5.5.2 Benzoxazinoid and gingelly oil

Benzoxazinoids are plant secondary metabolites synthesized in many monocotyledonous species and some dicotyledonous plants (Schullehner et al. 2008). Gingelly oil, derived from sesame seeds, originates from a dicotyledonous plant. In the biologists’ opinion, this concurrence suggests a valid basis for the hypothesized connection.

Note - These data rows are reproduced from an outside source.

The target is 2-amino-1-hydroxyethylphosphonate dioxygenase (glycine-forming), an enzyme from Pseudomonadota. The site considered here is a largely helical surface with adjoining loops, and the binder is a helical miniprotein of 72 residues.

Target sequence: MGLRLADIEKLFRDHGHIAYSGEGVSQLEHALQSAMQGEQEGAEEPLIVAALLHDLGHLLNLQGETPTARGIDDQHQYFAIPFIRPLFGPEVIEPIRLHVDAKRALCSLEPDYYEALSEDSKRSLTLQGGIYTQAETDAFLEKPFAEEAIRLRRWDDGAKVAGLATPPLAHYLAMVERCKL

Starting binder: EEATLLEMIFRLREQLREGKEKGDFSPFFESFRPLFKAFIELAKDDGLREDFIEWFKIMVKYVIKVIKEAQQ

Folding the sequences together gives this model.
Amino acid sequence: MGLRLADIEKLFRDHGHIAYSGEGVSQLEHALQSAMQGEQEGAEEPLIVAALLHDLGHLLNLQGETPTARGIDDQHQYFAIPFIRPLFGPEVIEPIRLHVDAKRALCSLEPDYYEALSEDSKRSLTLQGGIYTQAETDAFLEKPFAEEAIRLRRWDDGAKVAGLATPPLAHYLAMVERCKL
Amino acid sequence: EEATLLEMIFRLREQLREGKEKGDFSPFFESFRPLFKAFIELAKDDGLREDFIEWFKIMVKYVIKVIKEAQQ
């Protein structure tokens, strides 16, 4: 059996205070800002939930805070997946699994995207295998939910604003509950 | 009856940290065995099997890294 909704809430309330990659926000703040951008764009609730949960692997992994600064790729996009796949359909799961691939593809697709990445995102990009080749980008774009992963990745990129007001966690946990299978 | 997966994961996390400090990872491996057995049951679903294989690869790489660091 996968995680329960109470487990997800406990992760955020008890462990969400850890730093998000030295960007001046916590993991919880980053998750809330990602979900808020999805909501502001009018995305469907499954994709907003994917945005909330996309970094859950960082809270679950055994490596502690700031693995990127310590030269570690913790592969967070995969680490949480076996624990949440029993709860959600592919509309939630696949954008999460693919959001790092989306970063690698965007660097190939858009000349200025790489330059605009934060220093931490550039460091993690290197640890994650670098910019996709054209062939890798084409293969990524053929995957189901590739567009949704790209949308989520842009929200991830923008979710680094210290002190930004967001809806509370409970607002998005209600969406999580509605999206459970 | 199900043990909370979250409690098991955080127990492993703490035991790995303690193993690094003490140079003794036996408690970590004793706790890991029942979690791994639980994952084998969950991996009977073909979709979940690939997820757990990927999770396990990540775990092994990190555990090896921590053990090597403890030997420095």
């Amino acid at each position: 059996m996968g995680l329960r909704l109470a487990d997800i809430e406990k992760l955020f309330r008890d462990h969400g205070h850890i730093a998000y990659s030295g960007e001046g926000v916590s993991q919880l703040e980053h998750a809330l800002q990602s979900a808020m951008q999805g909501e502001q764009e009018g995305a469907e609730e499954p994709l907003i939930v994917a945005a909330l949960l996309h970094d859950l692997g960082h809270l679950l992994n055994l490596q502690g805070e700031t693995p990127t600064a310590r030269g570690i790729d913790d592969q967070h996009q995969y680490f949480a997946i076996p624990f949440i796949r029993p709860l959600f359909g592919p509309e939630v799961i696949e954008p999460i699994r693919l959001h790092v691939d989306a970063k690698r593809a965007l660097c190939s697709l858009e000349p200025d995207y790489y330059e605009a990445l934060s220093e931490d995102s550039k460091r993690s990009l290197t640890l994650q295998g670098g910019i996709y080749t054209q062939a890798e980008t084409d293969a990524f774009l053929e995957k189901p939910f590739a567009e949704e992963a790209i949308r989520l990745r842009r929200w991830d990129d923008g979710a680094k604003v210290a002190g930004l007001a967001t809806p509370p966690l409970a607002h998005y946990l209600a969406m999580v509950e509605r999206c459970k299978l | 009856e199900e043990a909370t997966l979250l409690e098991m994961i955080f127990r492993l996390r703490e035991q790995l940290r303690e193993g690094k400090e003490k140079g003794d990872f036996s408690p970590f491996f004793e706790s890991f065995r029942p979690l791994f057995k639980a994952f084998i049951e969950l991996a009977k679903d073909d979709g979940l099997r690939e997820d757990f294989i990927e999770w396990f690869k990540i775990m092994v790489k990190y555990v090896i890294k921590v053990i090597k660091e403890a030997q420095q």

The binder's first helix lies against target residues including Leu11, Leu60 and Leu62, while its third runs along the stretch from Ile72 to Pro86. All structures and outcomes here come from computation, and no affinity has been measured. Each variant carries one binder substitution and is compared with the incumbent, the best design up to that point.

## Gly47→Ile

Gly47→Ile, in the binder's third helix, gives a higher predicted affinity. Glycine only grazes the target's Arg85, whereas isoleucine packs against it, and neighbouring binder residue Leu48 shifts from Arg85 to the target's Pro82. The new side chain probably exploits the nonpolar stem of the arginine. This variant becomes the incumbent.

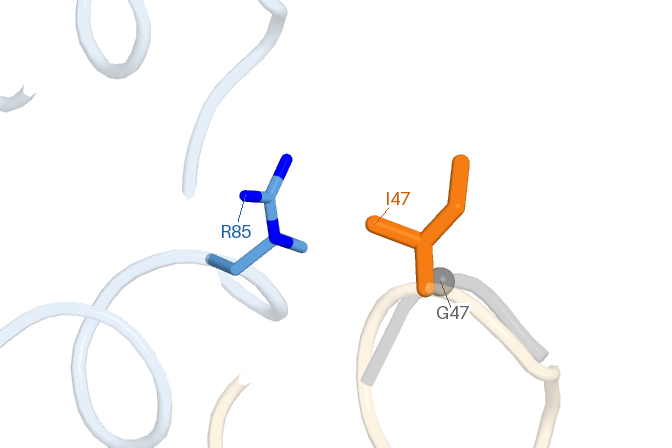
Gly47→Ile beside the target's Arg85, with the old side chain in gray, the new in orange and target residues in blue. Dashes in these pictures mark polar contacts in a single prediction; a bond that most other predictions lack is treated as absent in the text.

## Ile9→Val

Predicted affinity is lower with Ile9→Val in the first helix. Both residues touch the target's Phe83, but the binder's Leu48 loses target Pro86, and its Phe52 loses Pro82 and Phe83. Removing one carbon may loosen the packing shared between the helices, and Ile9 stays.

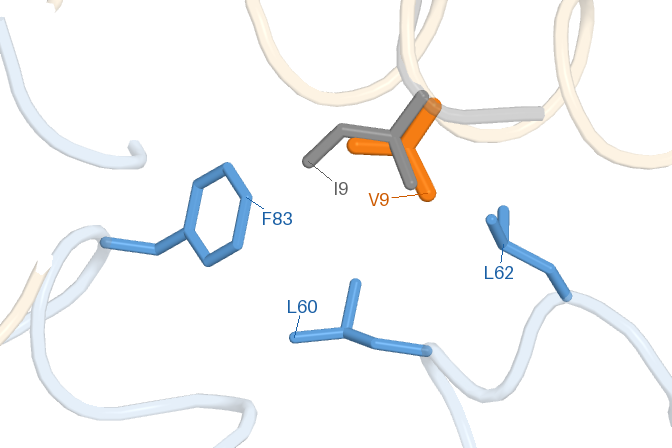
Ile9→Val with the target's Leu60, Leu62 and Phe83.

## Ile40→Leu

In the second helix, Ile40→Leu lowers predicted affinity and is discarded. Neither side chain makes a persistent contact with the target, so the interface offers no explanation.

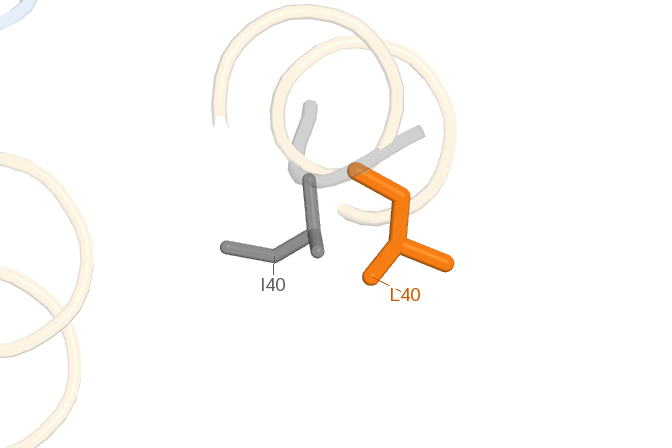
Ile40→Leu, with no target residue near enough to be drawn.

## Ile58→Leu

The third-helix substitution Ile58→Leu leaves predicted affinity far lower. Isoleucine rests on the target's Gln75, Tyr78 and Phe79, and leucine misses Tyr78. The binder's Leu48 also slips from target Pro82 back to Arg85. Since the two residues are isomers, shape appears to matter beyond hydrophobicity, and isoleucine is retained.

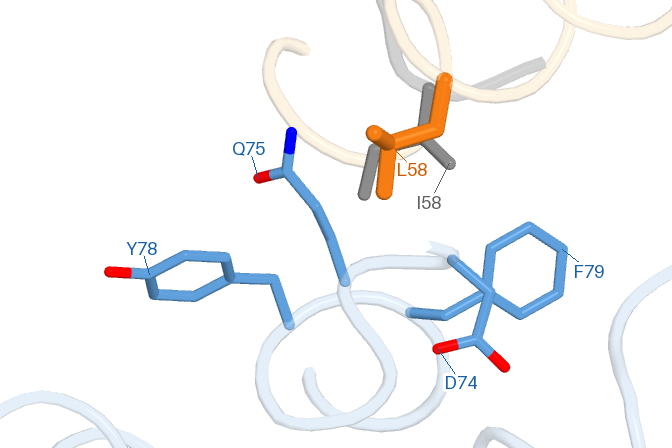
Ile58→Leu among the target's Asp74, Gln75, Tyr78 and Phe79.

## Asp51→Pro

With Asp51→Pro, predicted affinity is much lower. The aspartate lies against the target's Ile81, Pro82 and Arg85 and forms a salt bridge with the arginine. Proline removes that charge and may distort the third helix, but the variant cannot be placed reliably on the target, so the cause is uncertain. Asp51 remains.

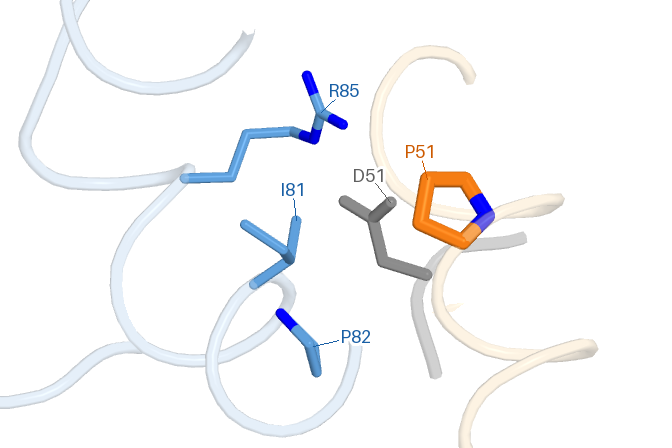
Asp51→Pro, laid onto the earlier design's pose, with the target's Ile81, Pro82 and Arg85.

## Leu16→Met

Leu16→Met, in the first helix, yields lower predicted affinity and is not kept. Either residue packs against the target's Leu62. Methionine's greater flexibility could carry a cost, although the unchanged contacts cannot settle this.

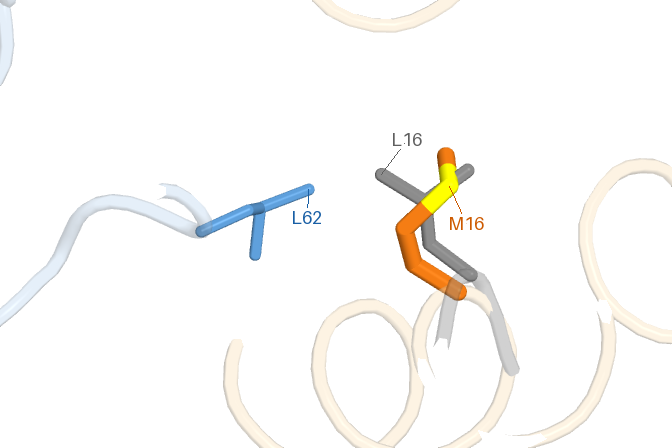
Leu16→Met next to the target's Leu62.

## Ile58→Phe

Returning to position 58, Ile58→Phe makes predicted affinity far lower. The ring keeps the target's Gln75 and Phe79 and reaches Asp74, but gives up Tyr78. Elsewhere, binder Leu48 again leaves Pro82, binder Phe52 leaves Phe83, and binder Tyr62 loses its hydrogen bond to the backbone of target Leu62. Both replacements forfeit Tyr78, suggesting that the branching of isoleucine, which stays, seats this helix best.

5.5.3 Senile osteoporosis and soybean oil

Senile osteoporosis is a subtype of osteoporosis occurring in older individuals due to age-related bone loss. Soybean oil, a common vegetable oil derived from soybeans, contains phytic acid (Anderson and Wolf 1995). Phytic acid is known to inhibit the absorption of certain minerals, including calcium, which is essential for bone strength (Lönnerdal et al. 1989). Again, in the experts’ opinion, this suggests a valid basis for a (unfortunately detrimental) connection between the oil and the health condition.

6 Conclusions

We introduce an innovative approach to tackle the hypothesis generation problem within the context of temporal graphs. We present THiGER, a novel transformer-based model designed for node pair prediction in temporal graphs. THiGER leverages a hierarchical framework to effectively capture and learn from temporal information inherent in such graphs. This framework enables efficient parallel temporal information aggregation. We also introduce THiGER-A, an incremental training strategy that enhances the model’s performance and generalization by training it on high-utility samples selected through active curriculum learning, particularly benefiting the challenging inductive test setting. Quantitative experiments and analyses demonstrate the efficiency and robustness of our proposed method when compared to various state-of-the-art approaches. Qualitative analyses illustrate its practical utility.

For future work, an enticing avenue involves incorporating additional node-pair relationship information from established biomedical and/or food-related knowledge graphs. In scientific research, specific topics often experience sudden exponential growth, leading to temporal data distribution imbalances. Another intriguing research direction, thus, is the study of the relationship between temporal data distribution and the performance of temporal graph neural network models. We plan to analyze the performance of several temporal GNN models across diverse temporal data distributions and propose model enhancement methods tailored to such scenarios.

Due to the vast scale of the publication graph, training the hypothesis predictor with all positive and negative edges is impractical and limits the model’s ability to generalize, especially when the input data is noisy. Thus, it is crucial to train the model selectively on a high-quality subset of the training data. Our work presents active curriculum learning as a promising approach for feasible and robust training for hypothesis predictors. However, a static strategy struggles to generalize well across different scenarios. An exciting direction for future research could be to develop dynamic policies for data sampling that automatically adapt to diverse applications. Furthermore, improving time complexity is a critical challenge, particularly for applications involving large datasets and models.